In statistics, it is necessary not to only look at the measures of central tendency to describe a dataset accurately. Thus, also measuers of variation are included in the table - range (the difference between maximum and minimum values), as well as, standard deviation (Bluman, 2018).
It is interesting to see that the losses per return have such a big range, meaning that some customers returned big orders. It would definitely be interesting to look into that and try to find more data within the firm to see what was the cause and whether returns of that size could be prevented.
Task 2
Creating box plots and histograms of numerical variables
While describing data, it is important to look at the shape of its distribution. A good way of showing distribution in a graphical way is drawing a histogram, which shows frequencies of data points and organizes them in the number of bins specified by the analyst (Bluman, 2018). In the task below, 4 numerical variables will be shown as histograms with different numbers of bins (chosen based on the best representation of data). Another graph used to summarize each of the variables will be a boxplot.
Box plots represent the lowest and highest values, the first and third quartile, and the median. The name comes from the box that is drawn between the first and third quartile on the chart (Bluman, 2018).
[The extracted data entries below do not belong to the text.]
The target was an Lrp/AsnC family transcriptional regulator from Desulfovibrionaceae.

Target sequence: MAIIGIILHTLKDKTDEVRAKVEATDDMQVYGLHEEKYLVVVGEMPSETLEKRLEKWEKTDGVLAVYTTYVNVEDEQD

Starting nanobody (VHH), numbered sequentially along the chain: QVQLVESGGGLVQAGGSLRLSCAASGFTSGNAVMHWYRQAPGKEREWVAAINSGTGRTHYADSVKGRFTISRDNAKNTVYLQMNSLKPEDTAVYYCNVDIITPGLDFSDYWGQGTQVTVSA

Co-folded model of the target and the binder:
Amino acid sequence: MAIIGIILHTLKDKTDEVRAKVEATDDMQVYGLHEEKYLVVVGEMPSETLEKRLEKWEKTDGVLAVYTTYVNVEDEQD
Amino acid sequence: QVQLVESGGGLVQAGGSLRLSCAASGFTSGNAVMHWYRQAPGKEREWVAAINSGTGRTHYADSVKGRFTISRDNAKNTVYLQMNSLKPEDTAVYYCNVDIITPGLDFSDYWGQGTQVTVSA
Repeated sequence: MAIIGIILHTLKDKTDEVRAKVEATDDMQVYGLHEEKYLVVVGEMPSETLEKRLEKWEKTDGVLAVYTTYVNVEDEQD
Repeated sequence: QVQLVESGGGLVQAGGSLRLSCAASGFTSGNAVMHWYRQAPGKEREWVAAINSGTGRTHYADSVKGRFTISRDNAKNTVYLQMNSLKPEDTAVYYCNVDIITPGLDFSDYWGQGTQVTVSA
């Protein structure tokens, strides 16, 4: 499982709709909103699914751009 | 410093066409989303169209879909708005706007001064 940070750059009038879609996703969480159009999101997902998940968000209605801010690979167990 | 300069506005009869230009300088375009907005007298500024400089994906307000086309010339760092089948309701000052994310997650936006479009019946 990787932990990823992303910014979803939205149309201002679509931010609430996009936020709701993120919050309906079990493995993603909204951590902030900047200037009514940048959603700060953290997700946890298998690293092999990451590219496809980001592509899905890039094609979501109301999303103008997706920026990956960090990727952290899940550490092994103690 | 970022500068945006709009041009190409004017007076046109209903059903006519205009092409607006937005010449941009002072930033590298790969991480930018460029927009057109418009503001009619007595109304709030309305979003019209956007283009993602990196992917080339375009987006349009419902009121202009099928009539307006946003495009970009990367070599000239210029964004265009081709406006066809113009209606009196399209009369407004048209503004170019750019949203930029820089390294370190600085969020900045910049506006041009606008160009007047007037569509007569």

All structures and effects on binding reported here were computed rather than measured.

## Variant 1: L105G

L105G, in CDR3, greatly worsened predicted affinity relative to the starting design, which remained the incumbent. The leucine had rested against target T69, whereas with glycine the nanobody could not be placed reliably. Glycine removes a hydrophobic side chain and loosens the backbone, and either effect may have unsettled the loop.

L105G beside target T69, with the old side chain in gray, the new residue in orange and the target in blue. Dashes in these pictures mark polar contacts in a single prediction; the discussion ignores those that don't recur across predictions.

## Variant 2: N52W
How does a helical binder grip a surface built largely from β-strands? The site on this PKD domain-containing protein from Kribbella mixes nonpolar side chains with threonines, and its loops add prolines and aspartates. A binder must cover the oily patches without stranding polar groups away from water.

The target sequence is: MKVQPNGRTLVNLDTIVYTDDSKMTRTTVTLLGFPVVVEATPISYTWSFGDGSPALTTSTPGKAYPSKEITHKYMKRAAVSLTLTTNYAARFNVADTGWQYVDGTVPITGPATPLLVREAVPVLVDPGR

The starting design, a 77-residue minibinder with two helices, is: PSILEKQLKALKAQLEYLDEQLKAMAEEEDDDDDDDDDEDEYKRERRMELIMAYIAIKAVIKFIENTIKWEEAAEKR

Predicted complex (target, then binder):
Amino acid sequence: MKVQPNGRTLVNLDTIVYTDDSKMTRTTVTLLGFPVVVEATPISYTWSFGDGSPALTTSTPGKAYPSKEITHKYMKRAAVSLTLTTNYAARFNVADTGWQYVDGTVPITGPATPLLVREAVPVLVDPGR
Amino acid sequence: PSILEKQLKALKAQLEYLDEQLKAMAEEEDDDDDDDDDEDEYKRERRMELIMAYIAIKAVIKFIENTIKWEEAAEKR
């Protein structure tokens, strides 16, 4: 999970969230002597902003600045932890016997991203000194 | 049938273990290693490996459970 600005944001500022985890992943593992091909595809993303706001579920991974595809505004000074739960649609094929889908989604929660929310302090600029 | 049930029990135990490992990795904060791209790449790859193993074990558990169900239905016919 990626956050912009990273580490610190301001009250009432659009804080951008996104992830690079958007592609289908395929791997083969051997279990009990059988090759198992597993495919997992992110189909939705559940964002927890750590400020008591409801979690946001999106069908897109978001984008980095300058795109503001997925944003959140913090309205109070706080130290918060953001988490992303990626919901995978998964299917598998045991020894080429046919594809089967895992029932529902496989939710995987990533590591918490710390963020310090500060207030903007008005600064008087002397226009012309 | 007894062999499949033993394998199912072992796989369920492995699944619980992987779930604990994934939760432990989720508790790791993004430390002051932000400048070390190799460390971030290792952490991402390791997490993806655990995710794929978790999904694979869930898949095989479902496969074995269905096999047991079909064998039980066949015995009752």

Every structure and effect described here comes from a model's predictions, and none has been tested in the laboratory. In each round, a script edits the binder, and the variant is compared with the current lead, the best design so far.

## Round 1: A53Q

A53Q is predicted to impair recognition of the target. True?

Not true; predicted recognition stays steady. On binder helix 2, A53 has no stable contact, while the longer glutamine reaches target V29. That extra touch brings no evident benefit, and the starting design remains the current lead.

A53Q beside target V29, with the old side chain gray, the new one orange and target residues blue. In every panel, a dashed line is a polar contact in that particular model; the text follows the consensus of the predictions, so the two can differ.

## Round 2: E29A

par(mfrow=c(2,1)) # showing one graph under the other
par(mar=c(2,2,2,2)) # changes margins within the figure
boxplot(df$Profits,
horizontal = TRUE,
col = "red3")
hist(df$Profits,
breaks = 20,
col = brewer.pal(11, "Spectral"),
main = "Distribution of profits")
Firstly, let’s take a look at profits. It seems like this variable is positively skewed (the majority of the values are placed on the left from the mean and are clustered in the lower end of the distribution) and there are many outliers with values higher than 1.5 * IQR above the 3rd quartile (Bluman, 2018).
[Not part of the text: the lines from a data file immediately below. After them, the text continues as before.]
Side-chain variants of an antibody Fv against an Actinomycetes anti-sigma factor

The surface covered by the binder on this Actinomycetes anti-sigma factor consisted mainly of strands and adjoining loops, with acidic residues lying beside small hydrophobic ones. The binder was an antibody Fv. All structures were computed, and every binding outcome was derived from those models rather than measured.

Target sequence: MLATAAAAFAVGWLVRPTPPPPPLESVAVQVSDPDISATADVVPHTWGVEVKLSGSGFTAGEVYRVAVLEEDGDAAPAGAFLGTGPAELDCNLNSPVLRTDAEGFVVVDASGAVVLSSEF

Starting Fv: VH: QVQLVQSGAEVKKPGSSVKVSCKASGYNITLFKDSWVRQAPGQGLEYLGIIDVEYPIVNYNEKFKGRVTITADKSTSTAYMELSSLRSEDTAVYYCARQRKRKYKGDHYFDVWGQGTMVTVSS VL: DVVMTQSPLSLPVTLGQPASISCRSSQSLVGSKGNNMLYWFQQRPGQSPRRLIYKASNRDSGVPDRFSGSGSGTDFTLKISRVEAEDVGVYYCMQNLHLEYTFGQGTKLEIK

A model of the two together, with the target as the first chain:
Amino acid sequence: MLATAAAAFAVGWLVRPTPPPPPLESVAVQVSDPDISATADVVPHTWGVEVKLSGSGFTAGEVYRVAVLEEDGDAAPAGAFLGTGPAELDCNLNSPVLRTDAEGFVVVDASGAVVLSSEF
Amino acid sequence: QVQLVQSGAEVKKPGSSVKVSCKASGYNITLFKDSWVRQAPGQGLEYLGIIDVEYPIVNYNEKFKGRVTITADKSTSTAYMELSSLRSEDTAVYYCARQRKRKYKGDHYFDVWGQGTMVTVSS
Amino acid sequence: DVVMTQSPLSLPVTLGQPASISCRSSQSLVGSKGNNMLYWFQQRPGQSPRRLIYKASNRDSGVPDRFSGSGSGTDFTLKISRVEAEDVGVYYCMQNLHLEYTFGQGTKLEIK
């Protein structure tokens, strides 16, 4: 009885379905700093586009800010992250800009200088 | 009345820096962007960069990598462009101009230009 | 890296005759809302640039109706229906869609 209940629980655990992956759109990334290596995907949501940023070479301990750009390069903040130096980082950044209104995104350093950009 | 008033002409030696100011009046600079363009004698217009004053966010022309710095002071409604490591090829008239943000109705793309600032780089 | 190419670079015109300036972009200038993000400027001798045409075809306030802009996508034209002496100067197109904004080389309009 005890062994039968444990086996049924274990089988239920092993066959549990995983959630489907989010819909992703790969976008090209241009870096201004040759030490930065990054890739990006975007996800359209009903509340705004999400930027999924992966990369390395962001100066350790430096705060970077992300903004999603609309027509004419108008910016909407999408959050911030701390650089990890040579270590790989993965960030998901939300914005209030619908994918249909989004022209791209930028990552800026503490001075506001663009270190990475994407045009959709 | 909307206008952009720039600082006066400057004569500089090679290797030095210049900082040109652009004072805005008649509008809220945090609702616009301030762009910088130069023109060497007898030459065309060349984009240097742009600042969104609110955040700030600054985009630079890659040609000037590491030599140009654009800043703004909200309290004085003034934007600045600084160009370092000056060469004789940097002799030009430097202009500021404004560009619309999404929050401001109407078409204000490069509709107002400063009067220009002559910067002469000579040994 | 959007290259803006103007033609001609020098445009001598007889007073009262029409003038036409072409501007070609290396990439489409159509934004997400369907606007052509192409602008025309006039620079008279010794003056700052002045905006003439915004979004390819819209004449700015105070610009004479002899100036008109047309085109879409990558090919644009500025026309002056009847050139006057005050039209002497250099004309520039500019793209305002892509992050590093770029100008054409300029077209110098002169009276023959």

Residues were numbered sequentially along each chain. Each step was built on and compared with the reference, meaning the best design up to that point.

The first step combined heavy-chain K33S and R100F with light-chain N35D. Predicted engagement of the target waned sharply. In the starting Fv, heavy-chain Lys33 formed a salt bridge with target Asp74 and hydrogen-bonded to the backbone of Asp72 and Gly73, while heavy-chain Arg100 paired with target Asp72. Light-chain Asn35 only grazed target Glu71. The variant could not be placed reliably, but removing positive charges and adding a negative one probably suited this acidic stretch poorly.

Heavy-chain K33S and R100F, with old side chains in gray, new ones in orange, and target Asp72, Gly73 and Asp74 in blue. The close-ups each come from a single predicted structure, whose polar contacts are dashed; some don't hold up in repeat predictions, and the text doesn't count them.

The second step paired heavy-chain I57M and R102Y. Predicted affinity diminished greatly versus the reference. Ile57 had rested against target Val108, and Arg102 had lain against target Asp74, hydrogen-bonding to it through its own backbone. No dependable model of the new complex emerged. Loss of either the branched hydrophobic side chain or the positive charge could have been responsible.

The minimum value of profit is -158.13, and profits for most orders do not exceed $2000.
par(mfrow=c(2,1)) # showing one graph under the other
par(mar=c(2,2,2,2)) # changes margins within the figure
boxplot(df$Sales_Total,
horizontal = TRUE,
col = "gold")
hist(df$Sales_Total,
breaks = 25,
col = terrain.colors(10),
main = "Distribution of the variable Total Sales")
All values for total sales are positive and most do not exceed $5000. There are many outliers and similarly to figure 1, figure 2 also shows a positively skewed distribution. As it is already known from table 1, the median value for total sales is equal to 2481.89. From the box plot it appears that the data points are more spread out in the 3rd quartile.
par(mfrow=c(2,1)) # showing one graph under the other
par(mar=c(2,2,2,2)) # changes margins within the figure
boxplot(df$Total_loss,
horizontal = TRUE,
col = "aquamarine3")
hist(df$Total_loss,
breaks = 20,
col = brewer.pal(9, "YlGnBu"),
main = "Distribution of the variable Total Losses")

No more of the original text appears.